Table 7 translates our results for PQL and ML into a table of working recommendations for fitting multilevel cumulative logit models (primarily based on MSE but also considering bias). These are gross recommendations and we encourage researchers to consider the more detailed results of our simulation before making a final selection. Situations under which ML with adaptive quadrature or PQL perform similarly (and thus either could be chosen) are denoted with the table entry “PQL, ML-AQ.” Situations under which PQL is preferable are denoted “PQL” and situations where ML-AQ is clearly preferable are denoted “ML-AQ.” Note that the cell of Table 7 corresponding to few clusters, small cluster size, binary outcomes, and large random effects is empty because the performance of both estimators was unacceptable (PQL showed excessive bias, whereas ML showed excessive sampling variability). For this situation, researchers will need to look outside of the two estimators studied here (e.g., MCMC might perform better through the implementation of mildly informative priors that prevent estimates from becoming excessively large).

Table 7.

Working recommendations for estimator choice when fitting multilevel cumulative logit models in practice

		Small VC (e.g. ICC=.13)		Large VC (e.g. ICC=.71)
		DV has many categories (5+)	DV has few categories (2)	DV has many categories (5+)	DV has few categories (2)
Many clusters (e.g. 100-200)	Large clusters (e.g. 20)	PQL, ML-AQ	PQL, ML-AQ	PQL, ML-AQ	ML-AQ
	Small clusters (e.g. 5)	PQL, ML-AQ	PQL, ML-AQ	ML-AQ	ML-AQ
Few clusters (e.g. 25-50)	Large clusters (e.g. 20)	PQL, ML-AQ	PQL, ML-AQ	PQL, ML-AQ	PQL, ML-AQ
	Small clusters (e.g. 5)	PQL, ML-AQ	PQL	PQL, ML-AQ

Notes. PQL=Penalized Quasi-Likelihood; ML-AQ= Maximum Likelihood with Adaptive Quadrature. Situations under which ML with adaptive quadrature or PQL perform similarly are denoted “PQL, MLAQ.” The selection of an estimator in these conditions should depend on the investigator's focus (fixed effects versus variance components) or other factors (such as computational speed or the desire to perform nested model comparisons). Situations under which PQL performs consistently better are denoted “PQL” and situations under which ML-AQ performs consistently better are denoted “ML-AQ.” Even in these conditions, however, the magnitude of performance differences is not always large. Consult Figures 2-7 and Tables 3-6 for more detailed information on estimator differences.

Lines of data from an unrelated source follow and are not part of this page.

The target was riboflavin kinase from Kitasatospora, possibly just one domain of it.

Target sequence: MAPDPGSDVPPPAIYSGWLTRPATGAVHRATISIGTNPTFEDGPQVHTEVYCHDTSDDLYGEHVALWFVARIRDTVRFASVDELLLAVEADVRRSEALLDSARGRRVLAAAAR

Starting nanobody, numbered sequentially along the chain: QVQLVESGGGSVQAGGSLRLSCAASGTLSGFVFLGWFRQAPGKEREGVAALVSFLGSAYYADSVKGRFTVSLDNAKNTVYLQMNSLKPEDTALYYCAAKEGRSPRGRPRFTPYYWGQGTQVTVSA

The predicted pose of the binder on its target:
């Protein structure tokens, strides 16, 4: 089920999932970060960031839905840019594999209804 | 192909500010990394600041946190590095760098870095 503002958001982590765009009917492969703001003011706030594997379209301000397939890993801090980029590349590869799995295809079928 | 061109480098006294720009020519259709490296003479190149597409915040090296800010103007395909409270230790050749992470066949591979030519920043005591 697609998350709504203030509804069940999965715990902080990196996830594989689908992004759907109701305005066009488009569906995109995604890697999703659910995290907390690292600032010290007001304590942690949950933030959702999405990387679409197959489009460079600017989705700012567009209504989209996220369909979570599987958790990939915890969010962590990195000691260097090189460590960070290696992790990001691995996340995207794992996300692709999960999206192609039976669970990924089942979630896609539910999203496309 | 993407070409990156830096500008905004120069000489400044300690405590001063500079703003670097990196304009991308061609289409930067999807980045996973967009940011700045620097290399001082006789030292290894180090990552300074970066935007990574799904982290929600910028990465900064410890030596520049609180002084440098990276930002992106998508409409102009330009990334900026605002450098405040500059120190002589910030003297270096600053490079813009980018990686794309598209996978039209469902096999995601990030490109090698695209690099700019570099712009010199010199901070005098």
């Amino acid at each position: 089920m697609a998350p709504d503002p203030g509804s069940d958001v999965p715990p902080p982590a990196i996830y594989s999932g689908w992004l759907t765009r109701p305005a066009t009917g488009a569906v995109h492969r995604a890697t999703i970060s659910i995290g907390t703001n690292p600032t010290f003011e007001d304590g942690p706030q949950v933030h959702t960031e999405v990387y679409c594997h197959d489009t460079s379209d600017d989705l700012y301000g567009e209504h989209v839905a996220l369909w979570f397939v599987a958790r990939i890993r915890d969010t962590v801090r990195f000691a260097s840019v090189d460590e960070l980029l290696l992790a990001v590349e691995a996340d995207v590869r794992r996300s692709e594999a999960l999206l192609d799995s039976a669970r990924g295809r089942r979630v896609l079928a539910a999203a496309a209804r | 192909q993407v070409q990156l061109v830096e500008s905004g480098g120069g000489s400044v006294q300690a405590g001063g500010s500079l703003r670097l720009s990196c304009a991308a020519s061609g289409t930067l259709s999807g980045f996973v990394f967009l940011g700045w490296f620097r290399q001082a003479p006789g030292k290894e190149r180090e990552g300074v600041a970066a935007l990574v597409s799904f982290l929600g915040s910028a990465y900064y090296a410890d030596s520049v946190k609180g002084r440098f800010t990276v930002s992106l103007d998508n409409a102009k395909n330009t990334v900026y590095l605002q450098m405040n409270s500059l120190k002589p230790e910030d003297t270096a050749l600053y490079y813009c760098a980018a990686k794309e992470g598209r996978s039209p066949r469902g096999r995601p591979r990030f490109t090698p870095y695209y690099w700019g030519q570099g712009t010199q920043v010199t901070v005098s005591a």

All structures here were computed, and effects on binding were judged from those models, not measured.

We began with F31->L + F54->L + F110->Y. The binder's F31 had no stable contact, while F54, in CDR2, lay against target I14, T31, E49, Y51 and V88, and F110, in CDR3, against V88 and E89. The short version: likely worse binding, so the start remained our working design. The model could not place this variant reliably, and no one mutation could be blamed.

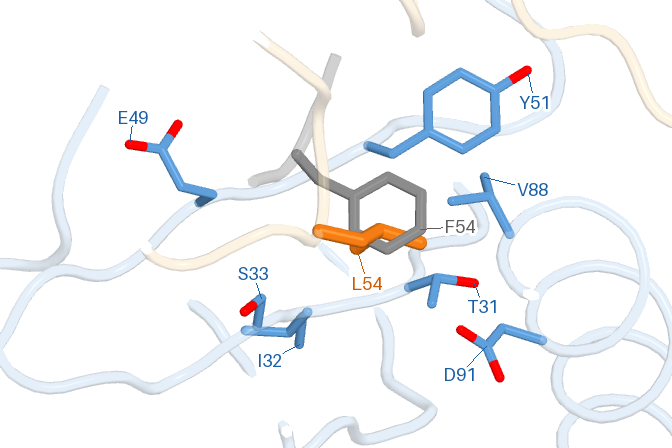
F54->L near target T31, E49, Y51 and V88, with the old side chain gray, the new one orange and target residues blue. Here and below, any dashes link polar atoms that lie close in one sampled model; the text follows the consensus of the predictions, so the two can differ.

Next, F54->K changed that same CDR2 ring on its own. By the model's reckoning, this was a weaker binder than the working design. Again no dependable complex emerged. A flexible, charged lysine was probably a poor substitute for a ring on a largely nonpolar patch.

To see how Table 7 might be used in practice, we will consider two common situations. First, many samples of hierarchical data consist of a relatively small number of groups but a fairly large number of individuals in each group. For instance, a study might sample thirty students from each of thirty schools. In this instance, the variance components are likely to be on the smaller side, and PQL can be expected to perform as well or better than ML regardless of the number of categories of the outcome. Second, many experience sampling studies include a modest number of participants, say 25-50, but many repeated measures per person. Experience suggests that variance components are often sizeable in such studies. If our outcome is binary, we might choose ML due to the higher bias of PQL (despite similar MSE). Alternatively, if our outcome is a 5-level ordinal variable then PQL becomes a more attractive option: the bias of PQL will then be within tolerable levels and PQL will have lower MSE than ML. One additional factor that might tip the balance in favor of PQL is that PQL easily incorporates serial correlation structures for the residuals at level 1, and serial correlation is often present with experience sampling data.

In conclusion, although further research on the estimation of multilevel models with ordinal data is warranted, it is our hope that the results of the present study can help analysts to make better-informed choices when fitting multilevel models to ordinal outcomes.